Great, and then on the gene therapy side, I was wondering if in a more capital constrained environment - this is kind of building on questions that were asked earlier, do you think that, for example with the reusable resins, you would actually be able to take market share from your competitors from a bioprocessing perspective within gene therapy, and do you expect the bulk of the gene therapy demand to be driven by AAV products, particularly in the context of how your new resin products can be used?

Tony Hunt

Management

Yes, when we launched--and obviously we just did it the other day, we launched three resins for AAV against the more dominant AAV types that are out there, so obviously we no market share so we would hope to take some market share over the next couple of years.
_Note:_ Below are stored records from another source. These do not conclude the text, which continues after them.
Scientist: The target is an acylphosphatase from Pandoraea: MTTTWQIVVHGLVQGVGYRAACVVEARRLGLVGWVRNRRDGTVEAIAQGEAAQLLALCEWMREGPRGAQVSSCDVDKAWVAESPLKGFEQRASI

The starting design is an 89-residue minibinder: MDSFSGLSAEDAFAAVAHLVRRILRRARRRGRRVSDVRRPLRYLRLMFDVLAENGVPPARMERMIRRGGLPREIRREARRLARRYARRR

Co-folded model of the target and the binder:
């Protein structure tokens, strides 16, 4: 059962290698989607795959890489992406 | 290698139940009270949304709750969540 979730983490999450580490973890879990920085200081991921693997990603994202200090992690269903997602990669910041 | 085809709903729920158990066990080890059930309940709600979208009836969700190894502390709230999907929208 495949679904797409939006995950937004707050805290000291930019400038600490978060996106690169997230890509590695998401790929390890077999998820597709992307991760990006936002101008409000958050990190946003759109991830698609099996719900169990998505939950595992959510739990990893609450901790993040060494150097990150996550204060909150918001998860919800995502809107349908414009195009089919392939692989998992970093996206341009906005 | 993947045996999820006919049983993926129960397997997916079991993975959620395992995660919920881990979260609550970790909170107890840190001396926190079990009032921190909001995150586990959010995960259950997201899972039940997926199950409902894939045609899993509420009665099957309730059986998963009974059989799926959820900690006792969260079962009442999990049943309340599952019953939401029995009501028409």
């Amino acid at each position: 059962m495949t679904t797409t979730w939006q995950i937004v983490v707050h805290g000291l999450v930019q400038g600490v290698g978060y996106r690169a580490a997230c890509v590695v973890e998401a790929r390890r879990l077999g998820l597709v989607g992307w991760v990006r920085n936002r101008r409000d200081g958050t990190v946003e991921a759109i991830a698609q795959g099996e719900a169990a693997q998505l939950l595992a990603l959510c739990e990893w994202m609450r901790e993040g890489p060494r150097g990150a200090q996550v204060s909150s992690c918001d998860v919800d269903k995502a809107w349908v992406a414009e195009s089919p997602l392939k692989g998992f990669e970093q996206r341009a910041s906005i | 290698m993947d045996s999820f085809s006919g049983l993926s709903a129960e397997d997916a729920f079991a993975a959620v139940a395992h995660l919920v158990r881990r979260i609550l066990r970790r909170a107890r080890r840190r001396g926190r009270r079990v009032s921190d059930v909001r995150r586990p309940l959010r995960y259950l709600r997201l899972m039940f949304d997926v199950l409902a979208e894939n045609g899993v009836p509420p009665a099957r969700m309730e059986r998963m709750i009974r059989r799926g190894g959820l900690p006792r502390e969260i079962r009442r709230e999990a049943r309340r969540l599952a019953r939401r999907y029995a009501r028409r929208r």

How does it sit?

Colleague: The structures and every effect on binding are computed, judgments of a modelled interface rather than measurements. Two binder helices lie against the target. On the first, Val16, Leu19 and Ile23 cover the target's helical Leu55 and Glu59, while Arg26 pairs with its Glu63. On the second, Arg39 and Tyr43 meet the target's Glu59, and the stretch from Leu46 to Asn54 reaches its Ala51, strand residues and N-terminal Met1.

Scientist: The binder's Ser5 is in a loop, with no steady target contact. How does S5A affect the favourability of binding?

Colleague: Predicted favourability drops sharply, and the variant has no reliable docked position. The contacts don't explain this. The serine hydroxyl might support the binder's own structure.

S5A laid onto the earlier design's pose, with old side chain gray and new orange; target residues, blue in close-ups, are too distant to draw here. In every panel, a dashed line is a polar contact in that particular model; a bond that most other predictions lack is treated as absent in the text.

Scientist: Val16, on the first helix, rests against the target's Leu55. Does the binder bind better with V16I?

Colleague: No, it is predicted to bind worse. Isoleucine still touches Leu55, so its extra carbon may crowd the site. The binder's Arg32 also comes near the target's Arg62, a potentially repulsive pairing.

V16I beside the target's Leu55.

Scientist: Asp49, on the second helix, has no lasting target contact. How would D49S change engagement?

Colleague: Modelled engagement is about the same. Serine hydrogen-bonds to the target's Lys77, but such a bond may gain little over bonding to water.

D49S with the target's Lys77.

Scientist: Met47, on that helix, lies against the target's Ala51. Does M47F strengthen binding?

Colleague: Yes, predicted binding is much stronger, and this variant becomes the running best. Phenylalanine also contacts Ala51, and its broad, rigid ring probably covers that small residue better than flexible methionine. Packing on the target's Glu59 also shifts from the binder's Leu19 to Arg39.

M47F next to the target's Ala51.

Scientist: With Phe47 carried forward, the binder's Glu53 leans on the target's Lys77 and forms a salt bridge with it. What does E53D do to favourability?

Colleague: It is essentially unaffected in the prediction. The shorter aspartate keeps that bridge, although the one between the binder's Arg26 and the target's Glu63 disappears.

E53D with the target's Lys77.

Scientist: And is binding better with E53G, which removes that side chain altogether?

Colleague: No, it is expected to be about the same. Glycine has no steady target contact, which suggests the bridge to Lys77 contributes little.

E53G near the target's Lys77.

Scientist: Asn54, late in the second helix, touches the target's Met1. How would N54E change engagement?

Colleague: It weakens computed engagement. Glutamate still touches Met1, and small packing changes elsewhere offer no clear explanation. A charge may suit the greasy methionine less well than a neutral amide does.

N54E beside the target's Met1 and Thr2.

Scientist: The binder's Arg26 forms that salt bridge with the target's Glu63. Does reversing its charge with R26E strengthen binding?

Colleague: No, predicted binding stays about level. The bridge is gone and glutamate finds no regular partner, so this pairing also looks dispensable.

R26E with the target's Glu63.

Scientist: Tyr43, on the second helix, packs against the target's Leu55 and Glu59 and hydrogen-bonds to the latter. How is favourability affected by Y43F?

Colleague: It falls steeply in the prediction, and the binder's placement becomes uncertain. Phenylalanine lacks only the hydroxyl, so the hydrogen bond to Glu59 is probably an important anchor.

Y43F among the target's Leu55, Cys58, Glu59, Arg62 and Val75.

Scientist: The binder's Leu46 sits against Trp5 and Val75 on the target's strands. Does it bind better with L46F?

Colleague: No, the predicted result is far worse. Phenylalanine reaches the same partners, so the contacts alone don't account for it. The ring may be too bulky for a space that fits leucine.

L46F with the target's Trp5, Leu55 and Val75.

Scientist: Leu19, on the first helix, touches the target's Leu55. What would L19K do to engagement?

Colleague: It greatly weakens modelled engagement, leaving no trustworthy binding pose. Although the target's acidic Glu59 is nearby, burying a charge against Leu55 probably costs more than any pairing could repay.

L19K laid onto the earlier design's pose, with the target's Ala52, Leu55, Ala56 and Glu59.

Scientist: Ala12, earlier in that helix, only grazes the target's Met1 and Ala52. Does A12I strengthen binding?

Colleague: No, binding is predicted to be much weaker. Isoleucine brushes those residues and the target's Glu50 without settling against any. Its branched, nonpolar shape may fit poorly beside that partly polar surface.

We think--you know, it was important for us when we launched the product that the products would be differentiated. They’re clearly differentiated versus the competition, but it’s going to take time, Ram. It’s not going to happen overnight, so yes, our expectation is we’ll take market share, it will take a couple of years to really build up our portfolio. Right now, AAV is the dominant gene therapy vector. There are other vectors, and obviously we’ll continue to look at that and decide what other Affinity resins we’ll bring to market over the next one to two years, but expect to see more Affinity resins coming from Repligen in the next one to two years.

Ram Selvaraju

Analyst

Thank you.

Operator

Operator

Thank you, and ladies and gentlemen, this concludes our question and answer session. I would like to turn the conference back over to Tony Hunt for any closing remarks.

Tony Hunt

Management

I’d just like to thank everybody for joining us this morning and look forward to catching up with everybody again in May, which is not too far away, so thanks again and we’ll chat later.

Operator

Operator

Thank you sir. The conference has now concluded. Thank you for attending today’s presentation. You may now disconnect.